Stored items ::
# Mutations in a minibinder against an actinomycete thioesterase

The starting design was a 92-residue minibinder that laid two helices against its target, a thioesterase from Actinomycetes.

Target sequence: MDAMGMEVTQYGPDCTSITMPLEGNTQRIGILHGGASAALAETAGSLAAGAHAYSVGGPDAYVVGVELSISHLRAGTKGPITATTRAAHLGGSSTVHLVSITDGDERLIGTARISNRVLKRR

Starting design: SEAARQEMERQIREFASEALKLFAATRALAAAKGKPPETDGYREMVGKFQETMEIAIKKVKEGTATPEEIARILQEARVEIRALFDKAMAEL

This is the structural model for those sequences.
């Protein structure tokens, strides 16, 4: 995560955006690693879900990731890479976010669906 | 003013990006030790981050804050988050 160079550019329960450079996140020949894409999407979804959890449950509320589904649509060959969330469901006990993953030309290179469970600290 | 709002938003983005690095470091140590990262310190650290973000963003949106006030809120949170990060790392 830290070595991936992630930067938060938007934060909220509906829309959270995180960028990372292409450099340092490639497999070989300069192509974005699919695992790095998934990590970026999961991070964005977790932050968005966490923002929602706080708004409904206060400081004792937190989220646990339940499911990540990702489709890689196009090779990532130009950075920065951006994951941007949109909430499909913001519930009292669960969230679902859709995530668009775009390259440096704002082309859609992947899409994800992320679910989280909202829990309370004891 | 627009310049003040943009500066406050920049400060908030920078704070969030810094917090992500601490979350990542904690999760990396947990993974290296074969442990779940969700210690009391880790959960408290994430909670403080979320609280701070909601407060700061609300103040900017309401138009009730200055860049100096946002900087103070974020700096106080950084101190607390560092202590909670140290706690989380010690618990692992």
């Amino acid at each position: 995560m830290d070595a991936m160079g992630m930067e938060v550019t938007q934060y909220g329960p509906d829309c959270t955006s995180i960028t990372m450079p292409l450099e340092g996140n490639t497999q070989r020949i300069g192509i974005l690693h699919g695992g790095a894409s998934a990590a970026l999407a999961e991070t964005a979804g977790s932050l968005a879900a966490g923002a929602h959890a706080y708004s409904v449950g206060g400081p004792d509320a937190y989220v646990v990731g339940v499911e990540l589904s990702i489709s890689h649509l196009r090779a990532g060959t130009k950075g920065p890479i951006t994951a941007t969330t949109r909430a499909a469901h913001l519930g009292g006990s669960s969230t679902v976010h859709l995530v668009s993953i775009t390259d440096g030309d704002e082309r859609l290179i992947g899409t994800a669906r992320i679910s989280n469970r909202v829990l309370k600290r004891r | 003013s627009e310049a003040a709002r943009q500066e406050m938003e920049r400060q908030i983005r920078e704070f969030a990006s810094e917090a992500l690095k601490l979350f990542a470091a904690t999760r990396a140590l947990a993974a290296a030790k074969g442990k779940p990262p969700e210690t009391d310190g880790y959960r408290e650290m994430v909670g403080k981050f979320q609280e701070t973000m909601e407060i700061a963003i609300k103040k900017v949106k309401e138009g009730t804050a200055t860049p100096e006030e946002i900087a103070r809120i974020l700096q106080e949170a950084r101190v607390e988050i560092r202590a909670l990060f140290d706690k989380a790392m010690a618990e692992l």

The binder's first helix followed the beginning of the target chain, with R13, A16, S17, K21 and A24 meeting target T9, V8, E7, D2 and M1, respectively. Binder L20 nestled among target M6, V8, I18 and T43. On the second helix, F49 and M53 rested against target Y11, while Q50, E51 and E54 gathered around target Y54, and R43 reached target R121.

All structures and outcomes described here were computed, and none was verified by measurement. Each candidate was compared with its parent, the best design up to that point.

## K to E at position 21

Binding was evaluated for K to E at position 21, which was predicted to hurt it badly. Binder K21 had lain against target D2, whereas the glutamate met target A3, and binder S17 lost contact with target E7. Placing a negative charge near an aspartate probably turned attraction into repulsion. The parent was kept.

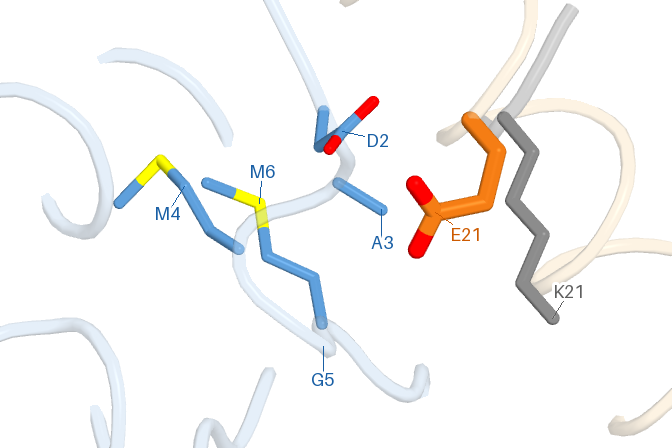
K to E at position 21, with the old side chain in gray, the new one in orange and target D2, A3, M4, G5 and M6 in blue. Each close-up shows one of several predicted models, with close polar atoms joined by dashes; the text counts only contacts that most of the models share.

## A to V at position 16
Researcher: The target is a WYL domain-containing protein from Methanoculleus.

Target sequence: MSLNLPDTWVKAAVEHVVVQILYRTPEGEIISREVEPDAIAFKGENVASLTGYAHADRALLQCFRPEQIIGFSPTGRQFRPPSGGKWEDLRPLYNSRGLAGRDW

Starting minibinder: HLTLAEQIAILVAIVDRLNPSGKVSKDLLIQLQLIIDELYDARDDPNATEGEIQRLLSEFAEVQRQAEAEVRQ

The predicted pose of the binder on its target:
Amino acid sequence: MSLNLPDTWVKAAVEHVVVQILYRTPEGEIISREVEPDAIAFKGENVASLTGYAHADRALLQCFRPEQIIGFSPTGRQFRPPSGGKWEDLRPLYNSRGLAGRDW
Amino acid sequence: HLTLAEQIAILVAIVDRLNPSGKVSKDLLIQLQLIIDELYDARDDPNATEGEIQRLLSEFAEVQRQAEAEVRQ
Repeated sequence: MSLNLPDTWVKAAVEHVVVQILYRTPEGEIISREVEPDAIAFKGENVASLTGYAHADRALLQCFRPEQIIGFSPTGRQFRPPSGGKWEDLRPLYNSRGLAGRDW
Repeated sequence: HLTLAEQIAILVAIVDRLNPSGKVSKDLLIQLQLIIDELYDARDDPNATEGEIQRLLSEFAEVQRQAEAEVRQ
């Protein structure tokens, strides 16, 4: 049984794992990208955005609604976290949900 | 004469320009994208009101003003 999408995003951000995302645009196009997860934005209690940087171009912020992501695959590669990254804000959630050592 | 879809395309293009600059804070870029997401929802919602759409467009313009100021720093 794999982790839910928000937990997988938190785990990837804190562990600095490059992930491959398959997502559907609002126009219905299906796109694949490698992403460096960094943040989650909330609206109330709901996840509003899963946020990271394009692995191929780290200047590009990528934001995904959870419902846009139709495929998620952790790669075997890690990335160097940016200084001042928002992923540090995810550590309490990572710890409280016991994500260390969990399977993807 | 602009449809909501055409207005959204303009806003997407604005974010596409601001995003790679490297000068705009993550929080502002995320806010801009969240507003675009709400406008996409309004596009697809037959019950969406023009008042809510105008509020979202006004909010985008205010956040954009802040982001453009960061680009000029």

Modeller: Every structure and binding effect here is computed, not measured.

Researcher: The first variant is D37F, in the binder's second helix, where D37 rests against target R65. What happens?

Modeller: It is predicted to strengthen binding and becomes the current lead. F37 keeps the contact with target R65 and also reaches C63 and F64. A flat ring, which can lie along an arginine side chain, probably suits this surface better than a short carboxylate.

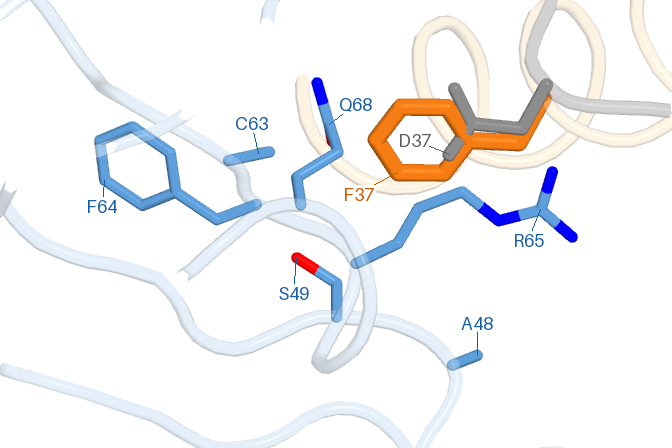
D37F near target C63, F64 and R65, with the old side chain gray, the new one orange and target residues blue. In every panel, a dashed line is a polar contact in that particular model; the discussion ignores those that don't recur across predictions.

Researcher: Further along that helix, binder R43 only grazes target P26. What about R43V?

The task :: Every line in the records that holds the word "thioesterase" should be copied into the answer.

Answer for this exercise ::
# Mutations in a minibinder against an actinomycete thioesterase
The starting design was a 92-residue minibinder that laid two helices against its target, a thioesterase from Actinomycetes.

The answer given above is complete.